- Born: 30 October 1960 (age 65) Ekpene Obo
- Education: Bachelor of Art
- Occupation: Politician
- Family: Jacob Bassey Adiakpan

= Ini Adiakpan =

Nigerian Politician

Princess Ini Adiakpan (born 30 October 1960), is a Nigerian politician who served as a commissioner for women affairs and social welfare in Akwa Ibom State. She was appointed by Governor Udom Emmanuel August, 2020; and was reappointed by Governor Umo Eno in July 2023. Ini was bestowed with an award for her outstanding support for changing the narratives for the vulnerable in Nigeria. Ini adiakpan was bestowed with the honour by the National Council on Women Affairs (NCWS) during its 23rd Regular National Council Meeting which took place in Calabar, the Cross River state capital.

== Birth and personal life ==
Adiakpan was born on 30 October 1960 into the family of late Jacob Bassey Adiakpan. She is from Ekpene Obo in Esit-Eket local government area, Akwa Ibom State.

== Education ==
Adiakpan began her primary education at Salvation Army Primary School, Etinan.
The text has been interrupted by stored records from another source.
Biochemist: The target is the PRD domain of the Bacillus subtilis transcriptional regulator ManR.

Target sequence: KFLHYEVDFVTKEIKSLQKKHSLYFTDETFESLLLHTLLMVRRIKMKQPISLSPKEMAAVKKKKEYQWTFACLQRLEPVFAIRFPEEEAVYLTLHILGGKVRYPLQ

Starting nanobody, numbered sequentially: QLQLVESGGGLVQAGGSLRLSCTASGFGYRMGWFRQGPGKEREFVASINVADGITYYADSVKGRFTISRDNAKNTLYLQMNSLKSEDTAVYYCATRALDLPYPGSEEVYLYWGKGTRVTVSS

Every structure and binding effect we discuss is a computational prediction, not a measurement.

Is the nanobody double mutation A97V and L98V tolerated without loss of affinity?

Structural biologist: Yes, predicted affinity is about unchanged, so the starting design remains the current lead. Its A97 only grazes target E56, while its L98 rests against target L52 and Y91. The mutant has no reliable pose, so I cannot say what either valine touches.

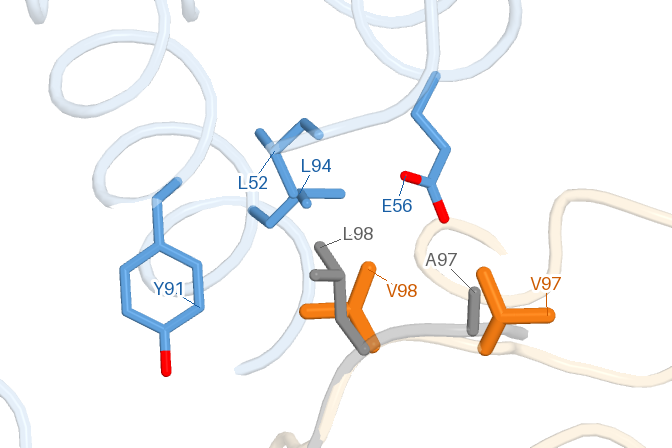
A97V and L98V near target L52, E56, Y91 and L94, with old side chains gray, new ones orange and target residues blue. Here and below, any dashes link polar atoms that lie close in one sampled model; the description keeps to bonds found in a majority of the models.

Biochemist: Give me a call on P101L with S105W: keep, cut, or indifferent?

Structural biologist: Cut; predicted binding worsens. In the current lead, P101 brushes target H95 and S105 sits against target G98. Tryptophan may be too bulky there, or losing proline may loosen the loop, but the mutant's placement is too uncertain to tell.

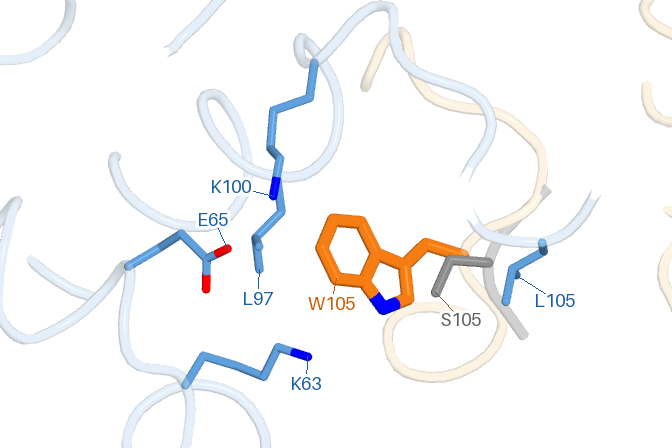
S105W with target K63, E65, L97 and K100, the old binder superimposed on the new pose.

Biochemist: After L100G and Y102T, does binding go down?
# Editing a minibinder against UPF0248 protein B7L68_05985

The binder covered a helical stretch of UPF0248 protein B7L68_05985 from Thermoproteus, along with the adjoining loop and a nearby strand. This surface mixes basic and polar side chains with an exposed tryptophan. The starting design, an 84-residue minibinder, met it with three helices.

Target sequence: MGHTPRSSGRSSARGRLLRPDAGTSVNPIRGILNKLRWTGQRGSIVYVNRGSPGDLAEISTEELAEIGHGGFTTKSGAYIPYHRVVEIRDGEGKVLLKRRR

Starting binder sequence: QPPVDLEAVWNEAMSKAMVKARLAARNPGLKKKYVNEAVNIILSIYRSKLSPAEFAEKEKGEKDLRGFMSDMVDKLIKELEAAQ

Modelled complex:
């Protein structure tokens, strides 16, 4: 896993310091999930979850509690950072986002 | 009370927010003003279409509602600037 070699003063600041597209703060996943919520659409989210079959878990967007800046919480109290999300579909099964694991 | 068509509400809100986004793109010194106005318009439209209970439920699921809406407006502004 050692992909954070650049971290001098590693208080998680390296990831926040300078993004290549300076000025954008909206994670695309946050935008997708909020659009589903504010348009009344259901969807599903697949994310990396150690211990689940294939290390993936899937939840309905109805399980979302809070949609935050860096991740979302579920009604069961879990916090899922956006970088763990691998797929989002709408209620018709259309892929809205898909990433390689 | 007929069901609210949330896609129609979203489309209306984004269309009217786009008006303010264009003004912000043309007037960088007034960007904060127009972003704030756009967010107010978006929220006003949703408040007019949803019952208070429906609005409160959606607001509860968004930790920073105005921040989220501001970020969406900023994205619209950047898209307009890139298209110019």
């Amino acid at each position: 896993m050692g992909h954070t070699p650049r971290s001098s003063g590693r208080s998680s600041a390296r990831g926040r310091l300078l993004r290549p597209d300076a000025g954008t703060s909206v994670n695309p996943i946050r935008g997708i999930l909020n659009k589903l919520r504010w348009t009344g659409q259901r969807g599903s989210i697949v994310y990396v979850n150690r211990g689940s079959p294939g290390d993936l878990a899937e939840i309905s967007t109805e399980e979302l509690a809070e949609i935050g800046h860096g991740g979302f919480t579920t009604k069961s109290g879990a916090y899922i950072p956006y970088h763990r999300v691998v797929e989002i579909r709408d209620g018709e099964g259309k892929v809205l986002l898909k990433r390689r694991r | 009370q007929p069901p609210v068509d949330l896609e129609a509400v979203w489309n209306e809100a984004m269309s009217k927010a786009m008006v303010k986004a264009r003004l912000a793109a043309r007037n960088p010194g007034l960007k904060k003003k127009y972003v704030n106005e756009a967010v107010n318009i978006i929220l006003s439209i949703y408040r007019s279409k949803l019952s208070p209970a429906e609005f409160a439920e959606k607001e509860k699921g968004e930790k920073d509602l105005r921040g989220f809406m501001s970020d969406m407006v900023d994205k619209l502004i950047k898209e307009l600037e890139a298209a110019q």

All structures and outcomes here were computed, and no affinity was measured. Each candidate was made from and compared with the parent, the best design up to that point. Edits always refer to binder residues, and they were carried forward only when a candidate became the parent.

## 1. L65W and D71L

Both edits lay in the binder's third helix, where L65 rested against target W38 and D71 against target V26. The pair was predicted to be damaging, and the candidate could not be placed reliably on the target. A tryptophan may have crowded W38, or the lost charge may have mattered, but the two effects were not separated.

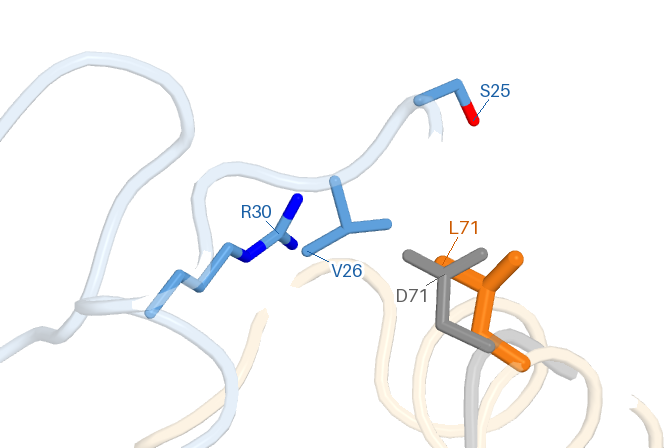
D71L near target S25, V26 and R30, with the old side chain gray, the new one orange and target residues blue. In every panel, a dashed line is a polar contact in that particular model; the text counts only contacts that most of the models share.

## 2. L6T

She attended Salvation Army Secondary School, Akai Ubium, in 1972 for her secondary education and later completed at Union Secondary school in 1977. She furthered her studies by enrolling at the School of Basic Studies, Ogoja, where she studied English and later studied history at the College of Education, Uyo. In 1993, she did her NYSC at Wudil Technical College, Wudil, Kano State. she bagged a Bachelor of Arts degree in education at Ahmadu Bello University. In 1994, she earned her master's degree in educational technology at the University of Port-Harcourt. In 2010, she bagged a Doctor of Philosophy in education technology.

== Career ==
Ini has served as an electoral commissioner in the Akwa Ibom State Independent Electoral Commission, AkISIEC, and was appointed as the commissioner for Women Affairs and Social Welfare in Akwa Ibom State, in 2020. She was a member of the Transition Committee appointed by Udom Emmanuel in 2023, to handle the task of ensuring a seamless transition of government. She is currently the Delivery Advisor to Governor Umo Eno on Nigeria for women Project. She is also the Proprietor of Nema Adiakpan Nursery & Primary School and also the executive director of Life Bridge and Empowerment Foundation.